Problem to solve:
Retype nothing except the lines below from the one with "Solution: No, they" through the one with "Problem: Do arginine", exactly, with images left out.

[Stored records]
BEGIN
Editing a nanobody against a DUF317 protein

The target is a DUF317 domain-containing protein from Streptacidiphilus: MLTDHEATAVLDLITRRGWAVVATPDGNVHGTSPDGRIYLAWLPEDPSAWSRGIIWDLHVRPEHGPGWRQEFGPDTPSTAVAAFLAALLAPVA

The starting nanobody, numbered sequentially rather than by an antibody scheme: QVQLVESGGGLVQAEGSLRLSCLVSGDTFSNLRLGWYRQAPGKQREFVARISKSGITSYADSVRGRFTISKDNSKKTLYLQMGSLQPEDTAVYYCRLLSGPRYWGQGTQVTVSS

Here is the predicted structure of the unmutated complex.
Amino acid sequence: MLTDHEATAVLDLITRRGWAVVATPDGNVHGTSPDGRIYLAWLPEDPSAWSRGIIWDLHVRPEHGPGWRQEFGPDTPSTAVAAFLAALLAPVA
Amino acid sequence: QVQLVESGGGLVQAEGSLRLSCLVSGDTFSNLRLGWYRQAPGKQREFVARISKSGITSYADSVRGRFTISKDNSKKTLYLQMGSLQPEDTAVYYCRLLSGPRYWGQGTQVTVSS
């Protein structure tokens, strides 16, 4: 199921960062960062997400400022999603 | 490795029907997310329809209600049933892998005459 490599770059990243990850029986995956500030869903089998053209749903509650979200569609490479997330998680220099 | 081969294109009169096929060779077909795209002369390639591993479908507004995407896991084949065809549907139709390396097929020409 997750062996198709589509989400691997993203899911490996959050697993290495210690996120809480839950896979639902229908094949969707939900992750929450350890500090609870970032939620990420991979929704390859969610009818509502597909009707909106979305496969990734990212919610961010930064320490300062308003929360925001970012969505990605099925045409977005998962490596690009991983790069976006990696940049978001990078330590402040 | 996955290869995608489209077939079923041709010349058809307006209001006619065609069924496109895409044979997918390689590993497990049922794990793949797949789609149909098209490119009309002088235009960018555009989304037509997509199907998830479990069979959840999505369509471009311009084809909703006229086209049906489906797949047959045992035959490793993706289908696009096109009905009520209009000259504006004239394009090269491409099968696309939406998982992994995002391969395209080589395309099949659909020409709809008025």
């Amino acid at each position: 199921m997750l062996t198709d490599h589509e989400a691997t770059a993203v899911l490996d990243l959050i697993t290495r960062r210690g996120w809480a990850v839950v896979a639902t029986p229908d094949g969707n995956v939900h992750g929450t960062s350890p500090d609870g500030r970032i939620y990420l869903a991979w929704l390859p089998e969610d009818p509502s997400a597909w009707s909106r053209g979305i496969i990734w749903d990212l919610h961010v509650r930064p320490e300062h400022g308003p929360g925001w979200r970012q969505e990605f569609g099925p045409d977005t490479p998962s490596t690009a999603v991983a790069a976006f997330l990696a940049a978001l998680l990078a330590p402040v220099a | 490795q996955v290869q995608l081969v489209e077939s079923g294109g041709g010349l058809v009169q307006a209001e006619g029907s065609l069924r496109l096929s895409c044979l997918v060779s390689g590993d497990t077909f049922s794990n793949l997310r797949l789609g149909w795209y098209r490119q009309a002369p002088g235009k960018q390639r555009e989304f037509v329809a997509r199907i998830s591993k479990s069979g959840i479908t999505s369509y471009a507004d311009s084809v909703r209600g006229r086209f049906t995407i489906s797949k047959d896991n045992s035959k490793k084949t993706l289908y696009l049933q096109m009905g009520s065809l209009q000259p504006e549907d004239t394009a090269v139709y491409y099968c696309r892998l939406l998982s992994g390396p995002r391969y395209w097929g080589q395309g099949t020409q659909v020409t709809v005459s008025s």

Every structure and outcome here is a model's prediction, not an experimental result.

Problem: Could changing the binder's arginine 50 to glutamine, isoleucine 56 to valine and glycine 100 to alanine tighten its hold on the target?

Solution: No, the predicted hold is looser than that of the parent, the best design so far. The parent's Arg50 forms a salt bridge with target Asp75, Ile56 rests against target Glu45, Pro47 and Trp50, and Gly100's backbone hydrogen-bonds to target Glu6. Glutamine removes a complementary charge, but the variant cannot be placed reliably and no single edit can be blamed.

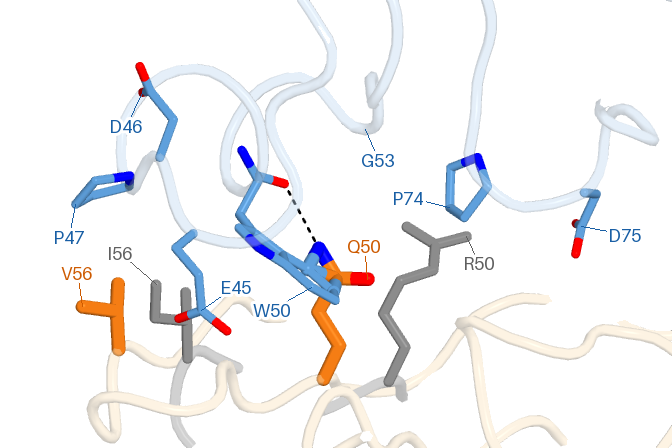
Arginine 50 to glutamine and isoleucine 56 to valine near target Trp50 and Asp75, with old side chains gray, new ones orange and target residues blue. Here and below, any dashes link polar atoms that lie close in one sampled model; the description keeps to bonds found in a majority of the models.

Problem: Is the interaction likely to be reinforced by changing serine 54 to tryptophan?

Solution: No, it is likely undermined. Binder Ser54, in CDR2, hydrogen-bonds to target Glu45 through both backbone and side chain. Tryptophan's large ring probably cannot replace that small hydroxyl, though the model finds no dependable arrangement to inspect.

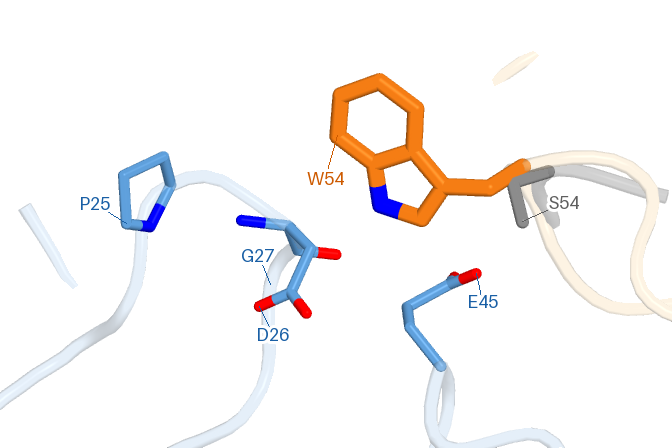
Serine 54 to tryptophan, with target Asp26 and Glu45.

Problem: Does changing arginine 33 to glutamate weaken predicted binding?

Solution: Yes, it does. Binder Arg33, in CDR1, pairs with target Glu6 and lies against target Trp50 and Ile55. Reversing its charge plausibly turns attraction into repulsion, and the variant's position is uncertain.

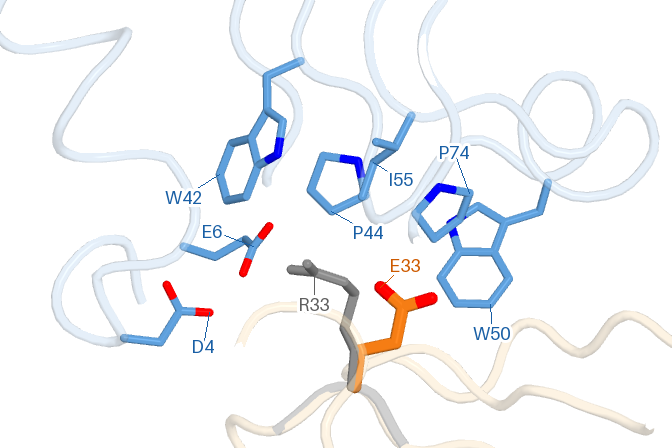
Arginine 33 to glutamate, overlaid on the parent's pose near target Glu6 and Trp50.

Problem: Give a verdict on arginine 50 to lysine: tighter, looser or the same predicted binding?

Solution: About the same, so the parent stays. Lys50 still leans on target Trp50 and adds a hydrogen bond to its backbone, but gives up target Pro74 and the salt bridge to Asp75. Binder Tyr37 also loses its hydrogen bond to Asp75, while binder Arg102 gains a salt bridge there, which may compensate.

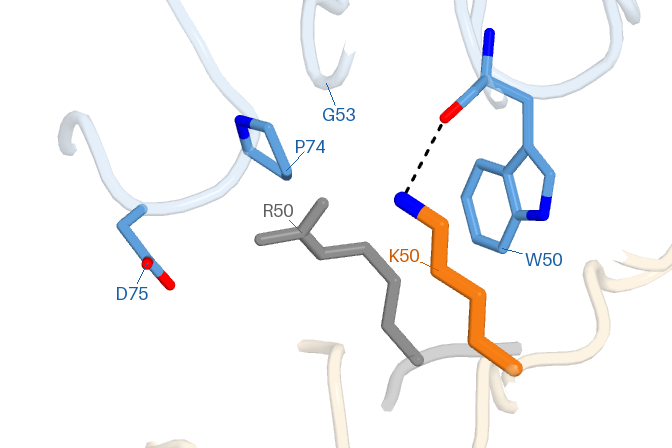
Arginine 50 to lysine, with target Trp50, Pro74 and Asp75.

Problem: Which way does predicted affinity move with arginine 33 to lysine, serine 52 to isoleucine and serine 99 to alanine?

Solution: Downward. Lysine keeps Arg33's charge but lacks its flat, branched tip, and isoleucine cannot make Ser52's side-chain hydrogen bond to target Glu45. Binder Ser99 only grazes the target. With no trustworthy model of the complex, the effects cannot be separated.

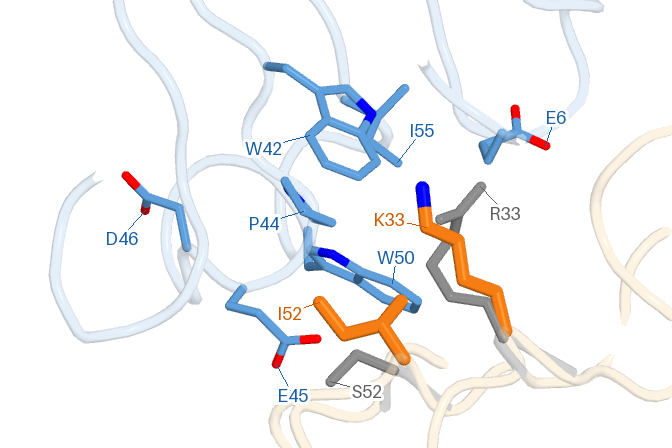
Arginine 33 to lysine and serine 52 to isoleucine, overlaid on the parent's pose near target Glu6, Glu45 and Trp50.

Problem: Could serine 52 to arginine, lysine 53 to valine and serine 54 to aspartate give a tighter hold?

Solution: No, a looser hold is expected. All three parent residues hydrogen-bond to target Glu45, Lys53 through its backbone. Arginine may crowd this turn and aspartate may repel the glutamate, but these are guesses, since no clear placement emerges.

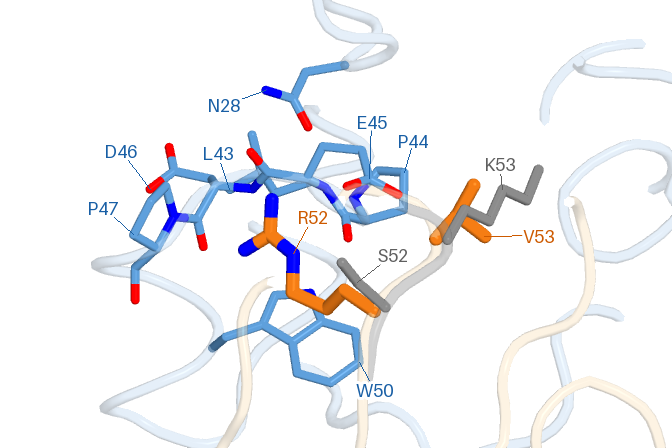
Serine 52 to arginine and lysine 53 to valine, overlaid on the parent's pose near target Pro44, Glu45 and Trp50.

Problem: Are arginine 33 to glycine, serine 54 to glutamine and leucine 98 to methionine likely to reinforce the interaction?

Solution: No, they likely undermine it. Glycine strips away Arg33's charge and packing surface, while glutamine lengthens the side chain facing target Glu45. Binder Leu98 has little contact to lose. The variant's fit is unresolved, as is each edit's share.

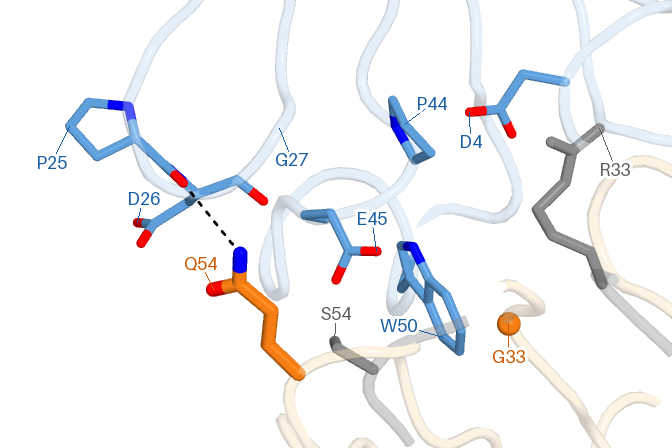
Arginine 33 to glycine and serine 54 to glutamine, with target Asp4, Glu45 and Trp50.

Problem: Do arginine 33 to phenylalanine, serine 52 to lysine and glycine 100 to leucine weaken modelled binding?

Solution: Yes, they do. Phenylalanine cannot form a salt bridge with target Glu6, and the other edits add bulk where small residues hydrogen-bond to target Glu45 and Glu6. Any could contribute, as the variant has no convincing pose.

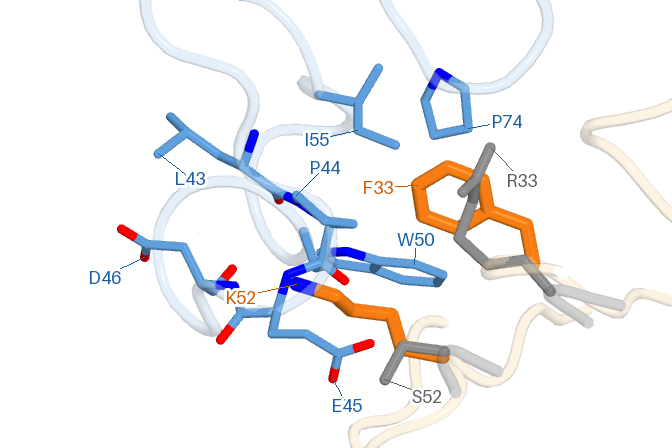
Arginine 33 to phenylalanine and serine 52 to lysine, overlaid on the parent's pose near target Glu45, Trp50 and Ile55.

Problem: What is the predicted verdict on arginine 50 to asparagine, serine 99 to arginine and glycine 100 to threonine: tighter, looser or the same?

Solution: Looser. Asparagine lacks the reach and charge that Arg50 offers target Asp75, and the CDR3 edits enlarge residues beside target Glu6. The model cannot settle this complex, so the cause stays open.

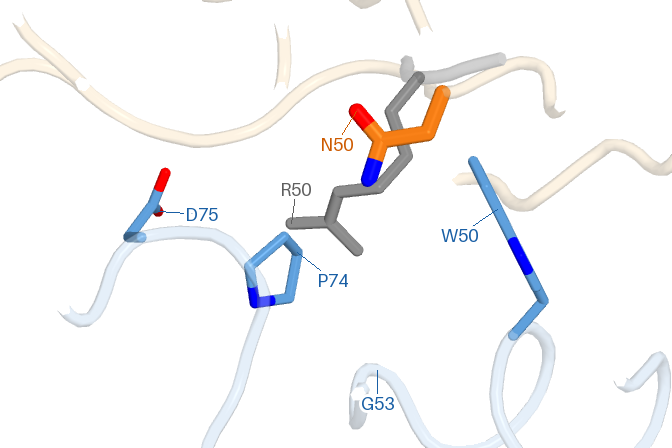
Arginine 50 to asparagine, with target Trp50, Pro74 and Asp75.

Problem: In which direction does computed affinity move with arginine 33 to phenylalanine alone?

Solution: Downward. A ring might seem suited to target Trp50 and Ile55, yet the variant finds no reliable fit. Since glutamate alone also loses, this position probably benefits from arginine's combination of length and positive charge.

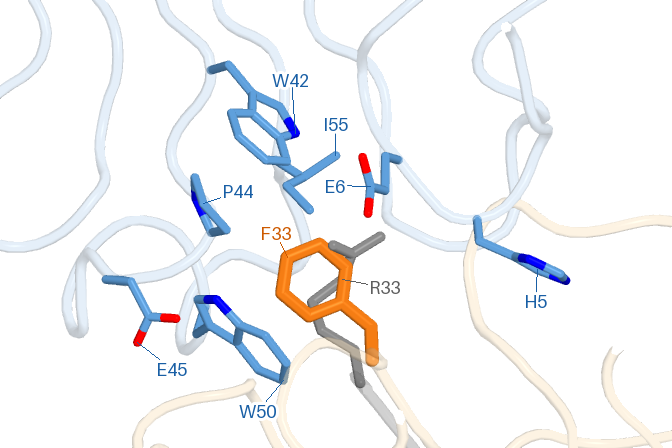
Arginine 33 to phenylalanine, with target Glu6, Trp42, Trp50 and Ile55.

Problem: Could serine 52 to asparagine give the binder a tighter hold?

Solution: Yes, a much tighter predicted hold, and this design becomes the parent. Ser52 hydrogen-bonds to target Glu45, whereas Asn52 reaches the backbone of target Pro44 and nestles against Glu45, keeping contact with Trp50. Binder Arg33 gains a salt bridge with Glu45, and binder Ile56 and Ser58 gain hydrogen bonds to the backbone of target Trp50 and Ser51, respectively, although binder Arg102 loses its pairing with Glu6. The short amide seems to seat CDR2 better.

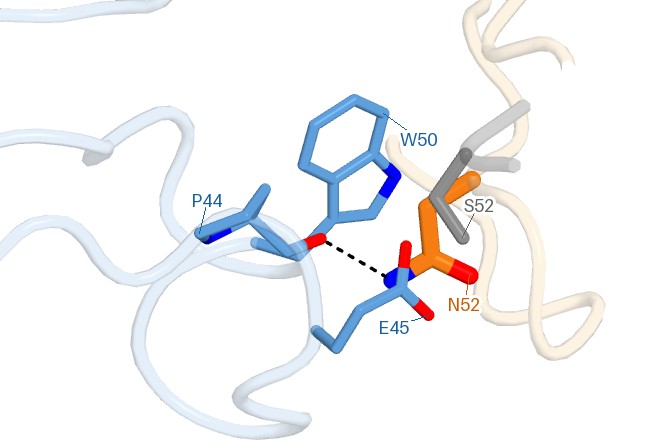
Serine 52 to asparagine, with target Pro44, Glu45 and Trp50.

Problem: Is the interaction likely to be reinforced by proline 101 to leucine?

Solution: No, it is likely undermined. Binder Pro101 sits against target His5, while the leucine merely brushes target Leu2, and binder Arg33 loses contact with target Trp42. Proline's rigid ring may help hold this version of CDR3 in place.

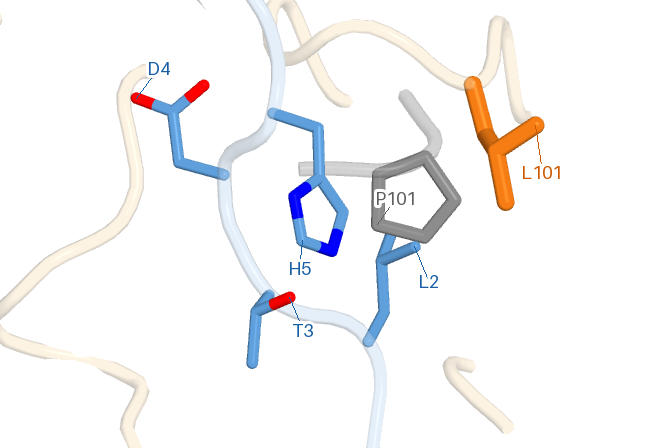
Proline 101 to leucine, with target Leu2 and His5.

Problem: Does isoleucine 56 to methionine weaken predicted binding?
END
Response area:
Solution: No, they likely undermine it. Glycine strips away Arg33's charge and packing surface, while glutamine lengthens the side chain facing target Glu45. Binder Leu98 has little contact to lose. The variant's fit is unresolved, as is each edit's share.

Arginine 33 to glycine and serine 54 to glutamine, with target Asp4, Glu45 and Trp50.

Problem: Do arginine 33 to phenylalanine, serine 52 to lysine and glycine 100 to leucine weaken modelled binding?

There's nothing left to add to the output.